A HARROWING play highlighting the violence suffered by Asian women who breach their culture’s code of honour is about to start a tour of Scotland.

If I Had A Girl previews tonight in the Citizens Theatre in Glasgow in advance of a three-day run before moving on later in the year to Edinburgh, Aberdeen, Inverness, Dundee and possibly Stirling.

It is written by Mariem Omari, who has spent years working with women who have suffered appalling violence at the hands of their families.

Omari, whose mother is from Aberdeen and whose father from the Lebanon, was brought up in Australia and worked in the Middle East and Jordan.

She decided to write the play to bring the suffering of the many innocent victims of honour violence to the attention of the wider community.

“In the Middle East and Jordan, honour killings are quite prevalent so when I moved to Scotland it was an area I already knew about.

“I had been working with women using storytelling and various other techniques to deal with the trauma of sexual violence and started working with women’s refuges here.

“They brought women who were either still in a violent marriage or had recently escaped a violent marriage – some forced, some arranged – who were going through various traumatic experiences.”

Omari described some of the stories the women told as “incredibly harrowing” leaving listeners feeling drained.

She said: “We wanted audiences to hear these stories for themselves. The mixture of humour and courage is incredibly distressing.
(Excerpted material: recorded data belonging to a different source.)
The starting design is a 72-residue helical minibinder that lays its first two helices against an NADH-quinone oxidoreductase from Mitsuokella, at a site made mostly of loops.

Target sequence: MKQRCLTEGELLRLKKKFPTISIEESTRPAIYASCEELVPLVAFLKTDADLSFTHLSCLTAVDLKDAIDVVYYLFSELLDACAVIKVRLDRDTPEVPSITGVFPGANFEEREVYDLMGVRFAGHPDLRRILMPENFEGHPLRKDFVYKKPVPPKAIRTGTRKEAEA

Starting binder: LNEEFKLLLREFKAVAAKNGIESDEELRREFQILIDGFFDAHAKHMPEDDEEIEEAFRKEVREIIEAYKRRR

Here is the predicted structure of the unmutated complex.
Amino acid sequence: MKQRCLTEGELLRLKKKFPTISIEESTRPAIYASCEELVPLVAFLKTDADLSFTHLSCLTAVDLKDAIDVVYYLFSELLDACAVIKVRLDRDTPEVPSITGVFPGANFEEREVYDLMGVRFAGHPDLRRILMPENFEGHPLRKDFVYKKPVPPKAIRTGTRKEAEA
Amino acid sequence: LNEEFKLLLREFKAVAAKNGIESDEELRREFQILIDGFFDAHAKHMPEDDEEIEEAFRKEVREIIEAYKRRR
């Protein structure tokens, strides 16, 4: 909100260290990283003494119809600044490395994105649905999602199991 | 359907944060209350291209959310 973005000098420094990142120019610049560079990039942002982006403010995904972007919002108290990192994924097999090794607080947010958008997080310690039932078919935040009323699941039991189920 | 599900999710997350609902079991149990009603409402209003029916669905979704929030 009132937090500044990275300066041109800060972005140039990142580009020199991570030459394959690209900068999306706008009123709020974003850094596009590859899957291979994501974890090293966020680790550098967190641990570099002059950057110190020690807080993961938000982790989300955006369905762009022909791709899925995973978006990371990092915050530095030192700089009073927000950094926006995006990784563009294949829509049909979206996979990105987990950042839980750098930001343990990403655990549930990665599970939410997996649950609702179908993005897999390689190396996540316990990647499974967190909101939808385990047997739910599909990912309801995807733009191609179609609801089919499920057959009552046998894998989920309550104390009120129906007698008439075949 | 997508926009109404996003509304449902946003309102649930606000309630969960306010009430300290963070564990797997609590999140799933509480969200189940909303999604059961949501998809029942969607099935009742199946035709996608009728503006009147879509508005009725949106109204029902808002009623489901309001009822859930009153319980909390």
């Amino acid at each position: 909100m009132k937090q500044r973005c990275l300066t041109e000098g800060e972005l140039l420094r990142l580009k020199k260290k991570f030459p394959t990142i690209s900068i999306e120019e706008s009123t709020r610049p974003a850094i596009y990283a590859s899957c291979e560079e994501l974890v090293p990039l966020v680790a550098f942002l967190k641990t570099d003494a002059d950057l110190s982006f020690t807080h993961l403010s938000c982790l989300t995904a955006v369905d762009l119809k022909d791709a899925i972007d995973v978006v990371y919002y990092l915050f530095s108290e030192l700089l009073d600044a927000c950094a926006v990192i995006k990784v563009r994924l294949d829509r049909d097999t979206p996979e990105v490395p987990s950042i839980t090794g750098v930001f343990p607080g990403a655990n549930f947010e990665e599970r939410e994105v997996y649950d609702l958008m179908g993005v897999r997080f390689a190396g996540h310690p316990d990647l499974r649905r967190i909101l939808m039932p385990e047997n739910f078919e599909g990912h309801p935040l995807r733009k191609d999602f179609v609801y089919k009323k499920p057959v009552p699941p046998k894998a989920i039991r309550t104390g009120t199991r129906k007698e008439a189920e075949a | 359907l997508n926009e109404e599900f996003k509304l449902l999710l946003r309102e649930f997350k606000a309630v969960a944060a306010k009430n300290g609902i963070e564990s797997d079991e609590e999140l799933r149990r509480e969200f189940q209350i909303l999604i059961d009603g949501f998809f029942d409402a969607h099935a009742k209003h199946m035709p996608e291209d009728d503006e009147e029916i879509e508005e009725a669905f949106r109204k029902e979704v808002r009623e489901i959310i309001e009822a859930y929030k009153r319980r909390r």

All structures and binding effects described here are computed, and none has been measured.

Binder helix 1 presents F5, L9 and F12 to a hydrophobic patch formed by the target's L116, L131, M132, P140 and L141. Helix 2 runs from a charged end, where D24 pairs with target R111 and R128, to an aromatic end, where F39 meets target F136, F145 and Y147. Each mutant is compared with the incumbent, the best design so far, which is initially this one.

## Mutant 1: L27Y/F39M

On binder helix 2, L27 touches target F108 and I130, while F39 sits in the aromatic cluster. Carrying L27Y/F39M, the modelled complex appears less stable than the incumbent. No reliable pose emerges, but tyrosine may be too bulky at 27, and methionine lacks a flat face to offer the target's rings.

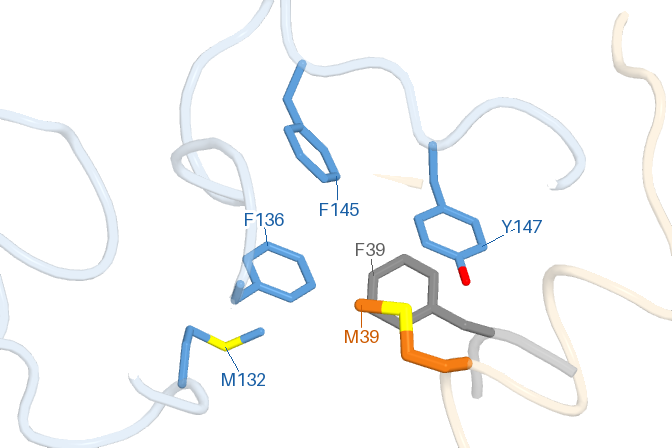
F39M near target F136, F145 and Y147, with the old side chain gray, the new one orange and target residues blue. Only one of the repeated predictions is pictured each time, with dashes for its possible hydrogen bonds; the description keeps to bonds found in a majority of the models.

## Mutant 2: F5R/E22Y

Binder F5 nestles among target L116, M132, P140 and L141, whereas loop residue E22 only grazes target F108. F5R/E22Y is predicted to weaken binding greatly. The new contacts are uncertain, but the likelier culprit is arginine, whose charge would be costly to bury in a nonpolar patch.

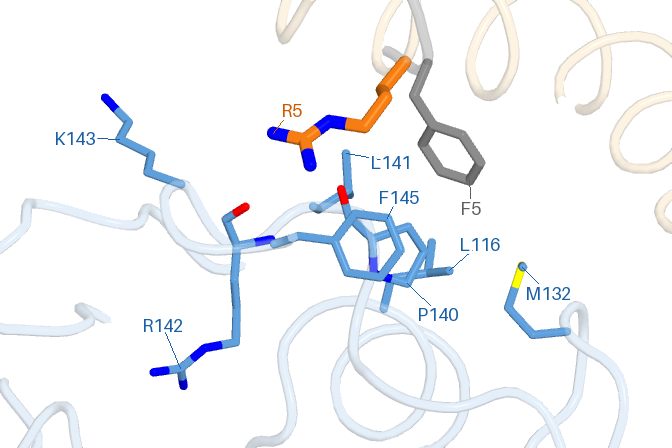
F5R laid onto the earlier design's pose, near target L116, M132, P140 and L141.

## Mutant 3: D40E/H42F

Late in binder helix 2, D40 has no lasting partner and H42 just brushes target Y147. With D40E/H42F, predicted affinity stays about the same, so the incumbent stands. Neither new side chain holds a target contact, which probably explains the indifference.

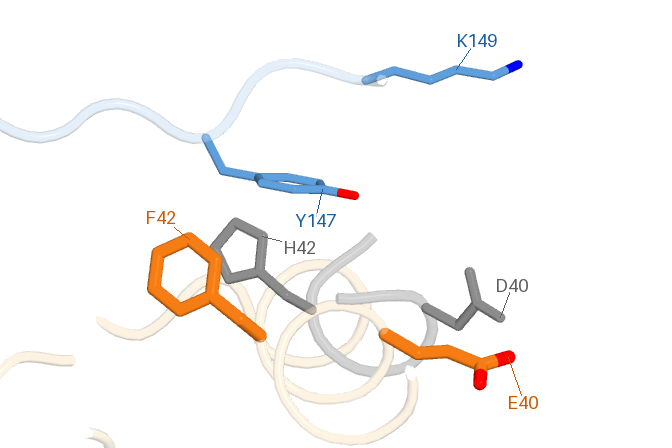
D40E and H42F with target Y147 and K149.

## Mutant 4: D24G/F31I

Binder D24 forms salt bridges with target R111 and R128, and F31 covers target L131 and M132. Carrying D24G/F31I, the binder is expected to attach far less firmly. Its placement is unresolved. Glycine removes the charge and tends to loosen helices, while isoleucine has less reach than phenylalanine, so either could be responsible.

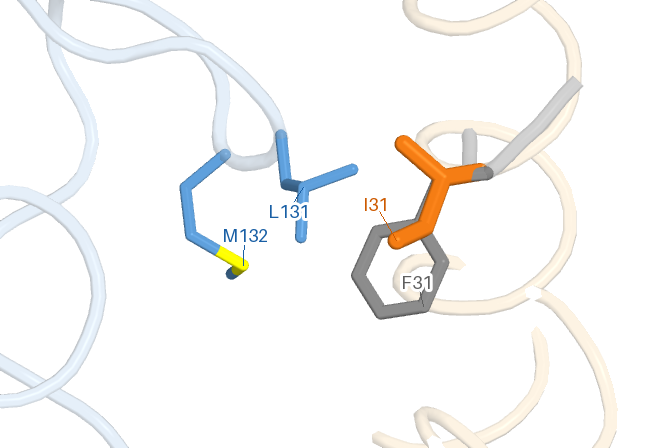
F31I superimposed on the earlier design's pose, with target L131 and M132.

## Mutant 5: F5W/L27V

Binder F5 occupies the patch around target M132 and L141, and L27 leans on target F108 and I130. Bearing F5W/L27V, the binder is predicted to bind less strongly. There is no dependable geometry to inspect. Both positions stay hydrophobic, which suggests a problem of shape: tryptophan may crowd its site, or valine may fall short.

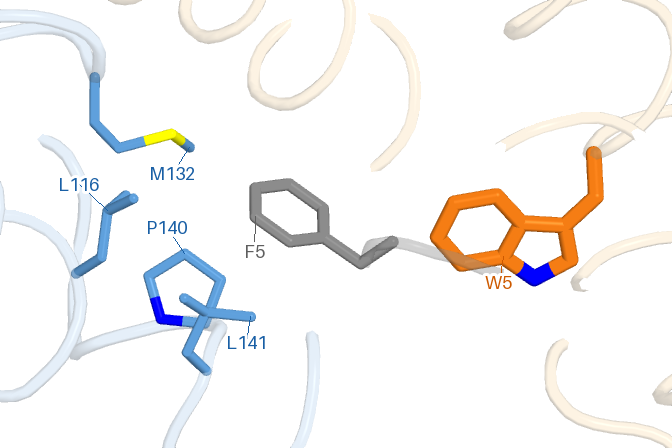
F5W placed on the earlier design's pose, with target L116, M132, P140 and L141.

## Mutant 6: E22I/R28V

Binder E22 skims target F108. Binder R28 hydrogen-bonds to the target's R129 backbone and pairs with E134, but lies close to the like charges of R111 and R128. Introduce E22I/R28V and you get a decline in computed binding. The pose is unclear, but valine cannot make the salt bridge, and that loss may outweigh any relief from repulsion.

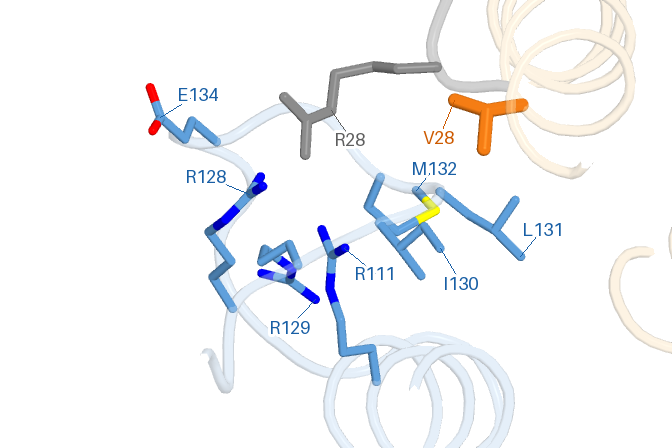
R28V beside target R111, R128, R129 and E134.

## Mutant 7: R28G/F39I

“They suffered violence not only from a partner but from other members of their families because of the issue of preserving family honour, even if that means you get a beating which leaves you within inches of death.

“Some women who were left barely alive were told not to go to the police or to say anything to anyone. It is quite incredible to think they are lying there bleeding and that is what they are being told.

“The challenge for me was to weave these stories together and do justice to the women and hear from those who perpetrate this kind of violence.”

Omari said she also interviewed two men in Edinburgh who were perpetrators of violence.

“We did not want to justify what they had done but these men come from a culture and tradition which puts them under exceptional pressure to conform to the idea of preserving family honour.”

Omari believes honour violence, which tends to happen behind closed doors, is on the increase in Scotland.

She said: “There needs to be an understanding in the wider community that this is happening next door. Honour violence is on the increase in Scotland but for the most part it is being ignored, or worse, covered up.

“That is why this play and this work is so important. This is not only happening behind closed doors but is being ignored by other members of the community because they don’t want to wrestle with widely held perceptions and beliefs.

“It is about bringing this work to the community and saying we are not going to keep it quiet anymore.

“But the women who speak to us, some of whom are very brave because they are still in violent relationships, have to remain anonymous because their lives are at risk. The outcome of speaking out would certainly be them being killed by one of the members of their family.”

If I Had A Girl is the result of a partnership with the Muslim Women’s Resource Centre in Glasgow under its violence against women programme.